__Task details__
Nothing but the lines from the one containing "A: The modelled" through the end of the entries below should appear in your answer, transcribed exactly; please drop the pictures.
*** Extracted data ***
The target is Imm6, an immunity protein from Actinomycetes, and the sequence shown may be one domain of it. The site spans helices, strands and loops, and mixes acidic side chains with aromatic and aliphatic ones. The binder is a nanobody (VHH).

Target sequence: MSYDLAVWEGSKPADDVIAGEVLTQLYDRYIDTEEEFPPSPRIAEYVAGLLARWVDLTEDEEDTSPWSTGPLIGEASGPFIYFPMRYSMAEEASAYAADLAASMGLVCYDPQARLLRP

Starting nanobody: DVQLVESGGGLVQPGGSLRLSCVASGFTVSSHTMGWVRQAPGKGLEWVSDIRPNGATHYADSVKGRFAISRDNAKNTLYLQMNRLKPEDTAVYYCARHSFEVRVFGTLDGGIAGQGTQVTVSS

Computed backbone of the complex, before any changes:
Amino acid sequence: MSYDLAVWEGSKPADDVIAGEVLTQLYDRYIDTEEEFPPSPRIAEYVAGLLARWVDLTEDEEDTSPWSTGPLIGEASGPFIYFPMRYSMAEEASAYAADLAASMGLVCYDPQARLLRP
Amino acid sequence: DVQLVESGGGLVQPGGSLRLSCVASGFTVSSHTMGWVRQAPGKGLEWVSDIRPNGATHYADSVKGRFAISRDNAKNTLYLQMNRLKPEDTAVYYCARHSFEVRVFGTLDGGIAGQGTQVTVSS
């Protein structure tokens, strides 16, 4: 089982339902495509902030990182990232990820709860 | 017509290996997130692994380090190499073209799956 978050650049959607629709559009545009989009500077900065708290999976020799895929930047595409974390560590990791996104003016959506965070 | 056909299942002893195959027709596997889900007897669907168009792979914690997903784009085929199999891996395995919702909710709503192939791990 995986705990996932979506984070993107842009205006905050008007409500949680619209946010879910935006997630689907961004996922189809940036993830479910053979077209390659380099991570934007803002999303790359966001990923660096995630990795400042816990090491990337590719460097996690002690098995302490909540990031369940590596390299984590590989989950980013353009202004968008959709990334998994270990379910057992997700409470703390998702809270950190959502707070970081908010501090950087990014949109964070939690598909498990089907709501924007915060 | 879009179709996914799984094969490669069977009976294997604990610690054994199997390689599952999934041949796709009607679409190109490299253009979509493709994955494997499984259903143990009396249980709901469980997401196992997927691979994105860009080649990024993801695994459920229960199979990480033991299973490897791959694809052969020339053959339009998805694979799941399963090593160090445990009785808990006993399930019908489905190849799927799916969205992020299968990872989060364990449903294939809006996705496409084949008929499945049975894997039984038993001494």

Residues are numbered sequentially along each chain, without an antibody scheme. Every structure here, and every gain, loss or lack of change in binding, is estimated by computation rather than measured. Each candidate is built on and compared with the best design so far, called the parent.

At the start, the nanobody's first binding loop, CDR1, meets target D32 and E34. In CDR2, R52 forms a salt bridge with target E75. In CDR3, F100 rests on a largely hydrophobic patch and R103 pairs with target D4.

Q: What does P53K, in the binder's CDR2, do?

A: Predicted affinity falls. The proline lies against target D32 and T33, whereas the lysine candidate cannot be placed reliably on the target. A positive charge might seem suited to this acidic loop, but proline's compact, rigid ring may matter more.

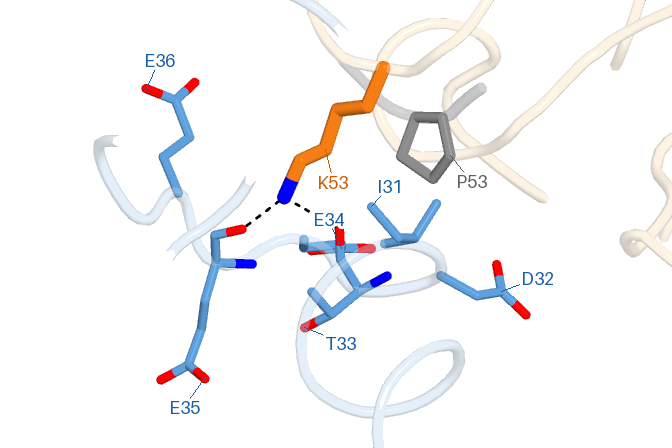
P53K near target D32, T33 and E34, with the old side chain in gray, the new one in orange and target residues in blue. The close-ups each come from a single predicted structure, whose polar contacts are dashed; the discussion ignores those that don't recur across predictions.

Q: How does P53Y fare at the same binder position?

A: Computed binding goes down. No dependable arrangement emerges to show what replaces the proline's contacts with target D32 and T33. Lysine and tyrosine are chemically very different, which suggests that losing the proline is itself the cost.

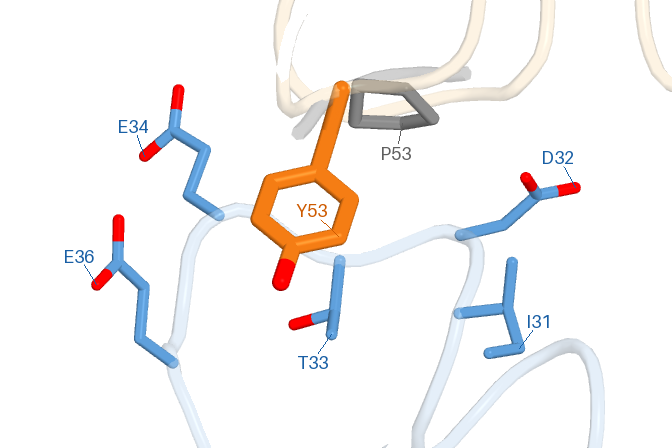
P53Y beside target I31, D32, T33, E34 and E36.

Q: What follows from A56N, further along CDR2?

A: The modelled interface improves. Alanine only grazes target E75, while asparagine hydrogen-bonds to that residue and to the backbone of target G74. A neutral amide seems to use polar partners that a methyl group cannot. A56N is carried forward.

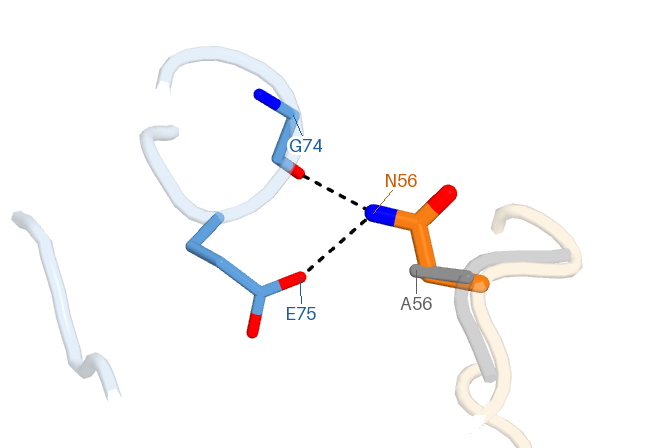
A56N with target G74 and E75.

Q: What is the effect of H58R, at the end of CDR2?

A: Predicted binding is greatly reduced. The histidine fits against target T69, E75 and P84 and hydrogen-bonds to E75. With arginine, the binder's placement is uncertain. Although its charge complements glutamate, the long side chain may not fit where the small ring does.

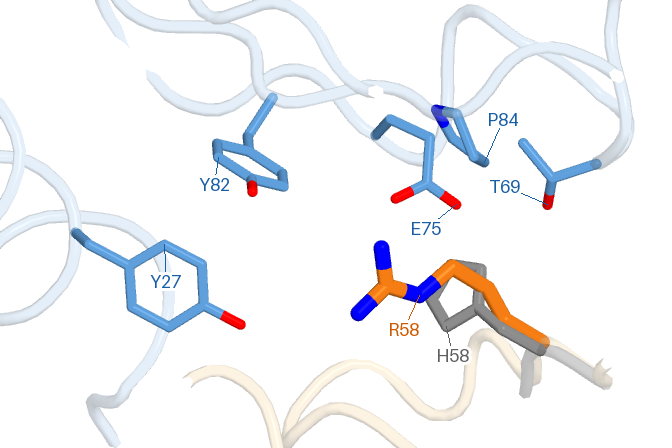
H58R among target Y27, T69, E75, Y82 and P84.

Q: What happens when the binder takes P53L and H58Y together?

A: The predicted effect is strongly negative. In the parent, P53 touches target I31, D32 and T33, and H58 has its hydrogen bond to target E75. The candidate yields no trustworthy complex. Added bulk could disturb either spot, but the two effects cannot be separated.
*** End of Extracted data ***
__Solution__
A: The modelled interface improves. Alanine only grazes target E75, while asparagine hydrogen-bonds to that residue and to the backbone of target G74. A neutral amide seems to use polar partners that a methyl group cannot. A56N is carried forward.

A56N with target G74 and E75.

Q: What is the effect of H58R, at the end of CDR2?

A: Predicted binding is greatly reduced. The histidine fits against target T69, E75 and P84 and hydrogen-bonds to E75. With arginine, the binder's placement is uncertain. Although its charge complements glutamate, the long side chain may not fit where the small ring does.

H58R among target Y27, T69, E75, Y82 and P84.

Q: What happens when the binder takes P53L and H58Y together?

A: The predicted effect is strongly negative. In the parent, P53 touches target I31, D32 and T33, and H58 has its hydrogen bond to target E75. The candidate yields no trustworthy complex. Added bulk could disturb either spot, but the two effects cannot be separated.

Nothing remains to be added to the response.